Menschen versuchen immer noch, sich gegenseitig zu retten. Fast alle, die an der Macht sind, wollen uns derzeit davon abschrecken, aber ich will weiterhin glauben, dass dies das Beste an uns ist.

In die von der Wut gegen verkommene Machteliten getriebenen, oft sprunghaften, aber immer hellwachen und intelligenten Aufzeichnungen der Lehrerin Anna hat die Autorin eine den Roman tragende Handlungsebene eingezogen. Die beginnt damit, dass Anna zu einer Gerichtsverhandlung muss, in der sich ihre alte Straßentheatergruppe wegen einer Lappalie zu verantworten hat. Auf der Zuschauertribüne des Gerichts erkennt sie einen von ihr „Buster“ genannten Mann, der auch einmal zum „UnRuleOrKestrA“ gehört und in den sie sich damals heftig verliebt hatte. Er verschwand, als sich herausstellte, dass er ein Polizeispitzel war, der die Gruppe ausspionieren sollte. Auch jetzt flieht er aus dem Gerichtssaal, als er merkt, dass Anna ihn erkannt hat. Sie verfolgt ihn durch die Londoner City und stellt ihn schließlich in seinem Versteck, einem alten Frachtkahn.
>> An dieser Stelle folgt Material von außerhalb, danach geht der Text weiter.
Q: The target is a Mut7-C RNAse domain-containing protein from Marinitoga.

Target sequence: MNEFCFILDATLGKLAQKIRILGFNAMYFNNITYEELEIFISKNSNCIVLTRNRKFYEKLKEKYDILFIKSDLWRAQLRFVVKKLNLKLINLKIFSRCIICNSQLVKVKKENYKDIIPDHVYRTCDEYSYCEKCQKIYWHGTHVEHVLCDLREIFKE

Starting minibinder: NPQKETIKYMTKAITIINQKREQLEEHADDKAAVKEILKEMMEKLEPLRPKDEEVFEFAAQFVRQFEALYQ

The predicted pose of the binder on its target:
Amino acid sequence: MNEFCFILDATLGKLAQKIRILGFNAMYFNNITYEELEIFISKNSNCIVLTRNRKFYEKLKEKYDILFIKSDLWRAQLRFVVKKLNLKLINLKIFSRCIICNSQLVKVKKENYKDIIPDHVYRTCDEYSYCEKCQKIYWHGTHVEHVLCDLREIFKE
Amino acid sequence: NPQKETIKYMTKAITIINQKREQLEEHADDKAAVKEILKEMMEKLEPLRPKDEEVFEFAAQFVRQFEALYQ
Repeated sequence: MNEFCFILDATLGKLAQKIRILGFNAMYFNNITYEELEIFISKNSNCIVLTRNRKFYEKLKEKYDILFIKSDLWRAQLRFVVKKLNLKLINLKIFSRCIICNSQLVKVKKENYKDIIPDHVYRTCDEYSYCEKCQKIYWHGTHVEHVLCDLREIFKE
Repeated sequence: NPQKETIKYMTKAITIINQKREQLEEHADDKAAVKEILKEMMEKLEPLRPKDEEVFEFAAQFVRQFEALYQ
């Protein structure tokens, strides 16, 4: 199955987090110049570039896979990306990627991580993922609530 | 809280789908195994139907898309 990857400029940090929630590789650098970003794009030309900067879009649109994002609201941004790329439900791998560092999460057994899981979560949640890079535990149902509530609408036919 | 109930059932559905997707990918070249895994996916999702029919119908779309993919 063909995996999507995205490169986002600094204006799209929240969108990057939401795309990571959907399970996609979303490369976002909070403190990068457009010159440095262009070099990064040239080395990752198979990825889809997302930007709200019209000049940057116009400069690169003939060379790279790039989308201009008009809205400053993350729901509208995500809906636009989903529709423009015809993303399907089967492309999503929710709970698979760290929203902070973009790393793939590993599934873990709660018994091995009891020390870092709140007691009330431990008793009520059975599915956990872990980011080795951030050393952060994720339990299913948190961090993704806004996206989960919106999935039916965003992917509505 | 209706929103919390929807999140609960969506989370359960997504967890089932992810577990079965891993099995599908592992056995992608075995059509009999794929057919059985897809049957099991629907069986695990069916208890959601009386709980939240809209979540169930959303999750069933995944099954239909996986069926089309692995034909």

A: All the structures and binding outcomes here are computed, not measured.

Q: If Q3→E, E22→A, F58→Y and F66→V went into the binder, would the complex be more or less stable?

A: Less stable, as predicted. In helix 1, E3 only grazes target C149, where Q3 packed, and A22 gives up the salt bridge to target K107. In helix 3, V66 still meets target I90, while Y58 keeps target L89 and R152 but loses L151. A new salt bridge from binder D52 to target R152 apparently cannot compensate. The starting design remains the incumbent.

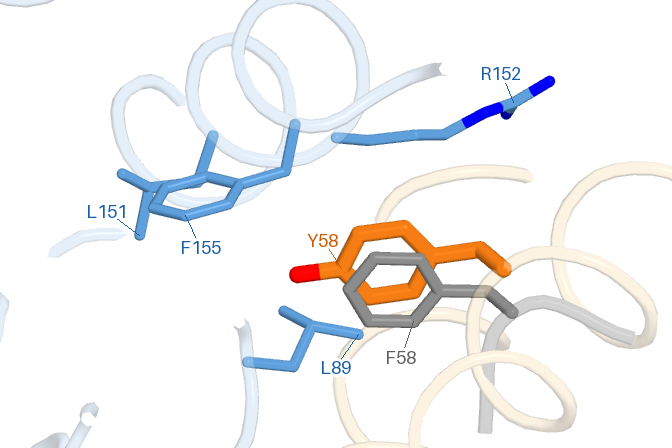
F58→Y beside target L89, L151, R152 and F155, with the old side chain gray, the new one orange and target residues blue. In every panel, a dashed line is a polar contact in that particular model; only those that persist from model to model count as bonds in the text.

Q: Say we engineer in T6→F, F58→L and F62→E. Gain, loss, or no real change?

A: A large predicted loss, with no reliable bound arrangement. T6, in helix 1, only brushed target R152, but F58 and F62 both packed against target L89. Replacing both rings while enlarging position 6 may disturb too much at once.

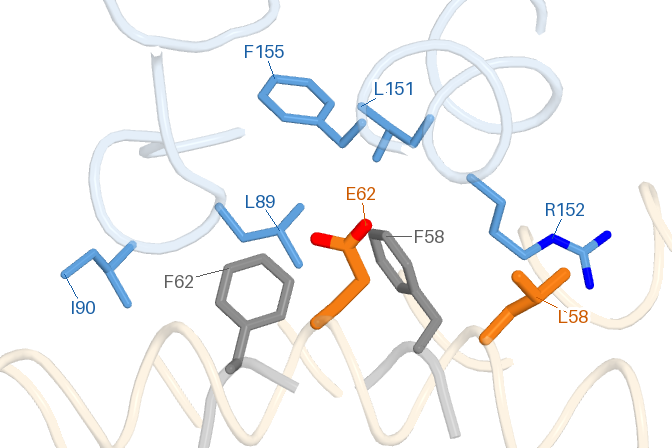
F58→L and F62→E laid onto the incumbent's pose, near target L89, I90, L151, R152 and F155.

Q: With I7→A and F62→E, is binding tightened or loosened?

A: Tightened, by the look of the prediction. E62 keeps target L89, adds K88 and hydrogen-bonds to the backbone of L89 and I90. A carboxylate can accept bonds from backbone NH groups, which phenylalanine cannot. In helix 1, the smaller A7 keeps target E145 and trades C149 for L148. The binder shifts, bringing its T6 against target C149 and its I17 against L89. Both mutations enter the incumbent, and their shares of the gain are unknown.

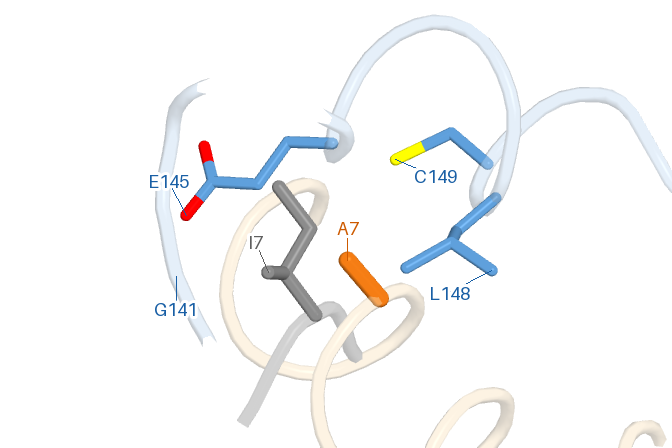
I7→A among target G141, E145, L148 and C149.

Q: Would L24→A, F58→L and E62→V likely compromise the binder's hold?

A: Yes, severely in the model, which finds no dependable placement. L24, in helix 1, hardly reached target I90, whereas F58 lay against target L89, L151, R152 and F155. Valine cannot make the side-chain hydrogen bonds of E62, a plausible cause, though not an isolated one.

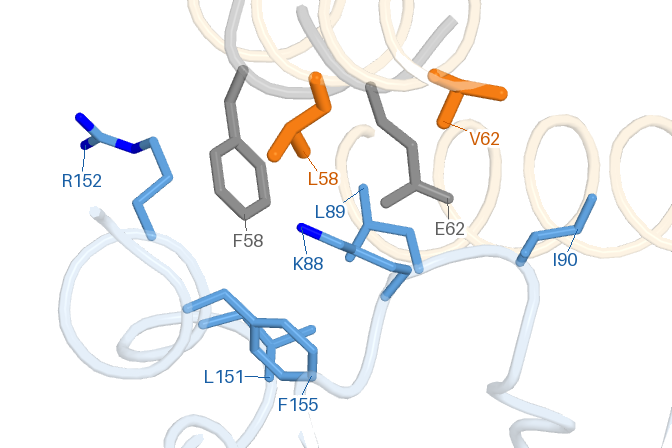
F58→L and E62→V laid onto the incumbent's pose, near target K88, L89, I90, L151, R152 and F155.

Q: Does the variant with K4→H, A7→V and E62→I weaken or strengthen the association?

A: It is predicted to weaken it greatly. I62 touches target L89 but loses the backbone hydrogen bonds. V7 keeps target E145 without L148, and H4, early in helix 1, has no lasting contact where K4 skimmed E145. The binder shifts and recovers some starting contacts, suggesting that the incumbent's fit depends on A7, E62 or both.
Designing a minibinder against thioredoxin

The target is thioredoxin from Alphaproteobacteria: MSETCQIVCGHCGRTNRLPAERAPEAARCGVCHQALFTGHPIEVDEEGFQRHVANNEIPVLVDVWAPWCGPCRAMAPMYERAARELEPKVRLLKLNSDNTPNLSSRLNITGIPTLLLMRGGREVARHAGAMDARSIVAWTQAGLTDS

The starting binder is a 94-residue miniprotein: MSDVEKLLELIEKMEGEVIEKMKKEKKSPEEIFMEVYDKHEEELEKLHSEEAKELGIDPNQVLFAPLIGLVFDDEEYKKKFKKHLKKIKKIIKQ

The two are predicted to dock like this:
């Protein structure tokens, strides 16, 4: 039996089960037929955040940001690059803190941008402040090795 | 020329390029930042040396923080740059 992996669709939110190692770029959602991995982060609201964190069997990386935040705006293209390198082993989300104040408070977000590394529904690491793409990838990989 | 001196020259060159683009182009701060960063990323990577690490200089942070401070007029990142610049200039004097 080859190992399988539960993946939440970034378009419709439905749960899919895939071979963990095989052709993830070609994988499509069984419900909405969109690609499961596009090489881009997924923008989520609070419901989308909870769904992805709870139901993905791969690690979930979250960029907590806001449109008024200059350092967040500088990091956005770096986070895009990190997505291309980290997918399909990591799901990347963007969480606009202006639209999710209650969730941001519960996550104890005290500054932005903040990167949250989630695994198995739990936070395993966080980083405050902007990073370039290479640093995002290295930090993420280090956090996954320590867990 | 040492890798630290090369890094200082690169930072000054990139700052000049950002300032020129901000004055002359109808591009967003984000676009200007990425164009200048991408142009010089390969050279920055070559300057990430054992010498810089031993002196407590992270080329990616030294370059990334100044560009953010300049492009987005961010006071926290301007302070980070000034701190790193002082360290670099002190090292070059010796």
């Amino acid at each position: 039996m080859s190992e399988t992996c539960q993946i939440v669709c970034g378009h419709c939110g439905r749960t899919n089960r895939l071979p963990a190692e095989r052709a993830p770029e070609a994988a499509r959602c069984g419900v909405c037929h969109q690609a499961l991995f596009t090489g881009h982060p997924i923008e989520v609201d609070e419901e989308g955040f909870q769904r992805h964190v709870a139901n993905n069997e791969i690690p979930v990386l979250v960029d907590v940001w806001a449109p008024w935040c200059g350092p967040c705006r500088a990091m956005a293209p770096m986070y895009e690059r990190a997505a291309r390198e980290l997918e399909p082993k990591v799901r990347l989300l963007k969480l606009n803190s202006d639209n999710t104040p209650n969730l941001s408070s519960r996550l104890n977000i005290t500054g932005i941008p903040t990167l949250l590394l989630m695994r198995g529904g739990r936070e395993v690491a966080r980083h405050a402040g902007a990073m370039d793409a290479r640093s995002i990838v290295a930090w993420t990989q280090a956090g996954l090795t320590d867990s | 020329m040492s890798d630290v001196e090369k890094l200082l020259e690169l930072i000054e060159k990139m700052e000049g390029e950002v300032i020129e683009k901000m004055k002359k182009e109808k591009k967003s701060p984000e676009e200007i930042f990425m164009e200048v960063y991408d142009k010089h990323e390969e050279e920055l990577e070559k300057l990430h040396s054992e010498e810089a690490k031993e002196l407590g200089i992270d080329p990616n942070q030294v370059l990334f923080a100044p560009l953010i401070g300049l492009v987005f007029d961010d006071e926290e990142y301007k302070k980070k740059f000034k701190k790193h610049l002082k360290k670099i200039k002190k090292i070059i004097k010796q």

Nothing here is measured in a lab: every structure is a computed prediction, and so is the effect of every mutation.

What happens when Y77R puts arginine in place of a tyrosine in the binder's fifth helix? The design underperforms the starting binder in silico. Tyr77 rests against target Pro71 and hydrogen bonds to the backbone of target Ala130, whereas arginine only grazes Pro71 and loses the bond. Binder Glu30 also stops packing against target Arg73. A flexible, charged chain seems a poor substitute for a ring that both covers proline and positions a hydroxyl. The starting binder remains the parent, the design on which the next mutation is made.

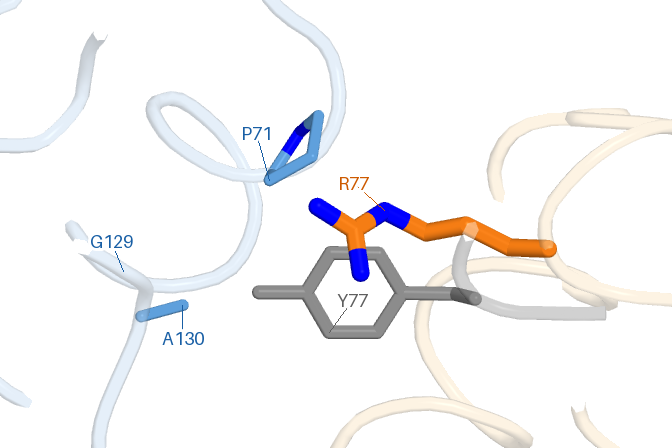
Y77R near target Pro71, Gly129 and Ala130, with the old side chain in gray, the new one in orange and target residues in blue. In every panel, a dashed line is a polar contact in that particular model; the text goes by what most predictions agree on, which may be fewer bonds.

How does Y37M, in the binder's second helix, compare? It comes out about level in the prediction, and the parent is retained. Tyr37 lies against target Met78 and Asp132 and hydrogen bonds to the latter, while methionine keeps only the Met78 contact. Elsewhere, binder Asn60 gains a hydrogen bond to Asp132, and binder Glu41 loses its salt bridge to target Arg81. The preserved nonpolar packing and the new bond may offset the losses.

Ich wollte ihn töten. Aber ich werde es nicht tun. Er würde es nicht überleben, ermordet zu werden, aber ich auch nicht – nicht als ich. Ich würde mich nur noch mehr von ihm stehlen lassen. – Verstehen Sie mich nicht falsch: Ich habe meine Wut, natürlich habe ich sie. Die ist immer kurz davor loszuheulen wie die Hunde im Rudel. Aber ich lasse die Hunde nie los. Ich denke intensiv über sie nach, bis sie ein geordnetes Schlittenhundgespann bilden, das mich auf den richtigen Weg bringen kann.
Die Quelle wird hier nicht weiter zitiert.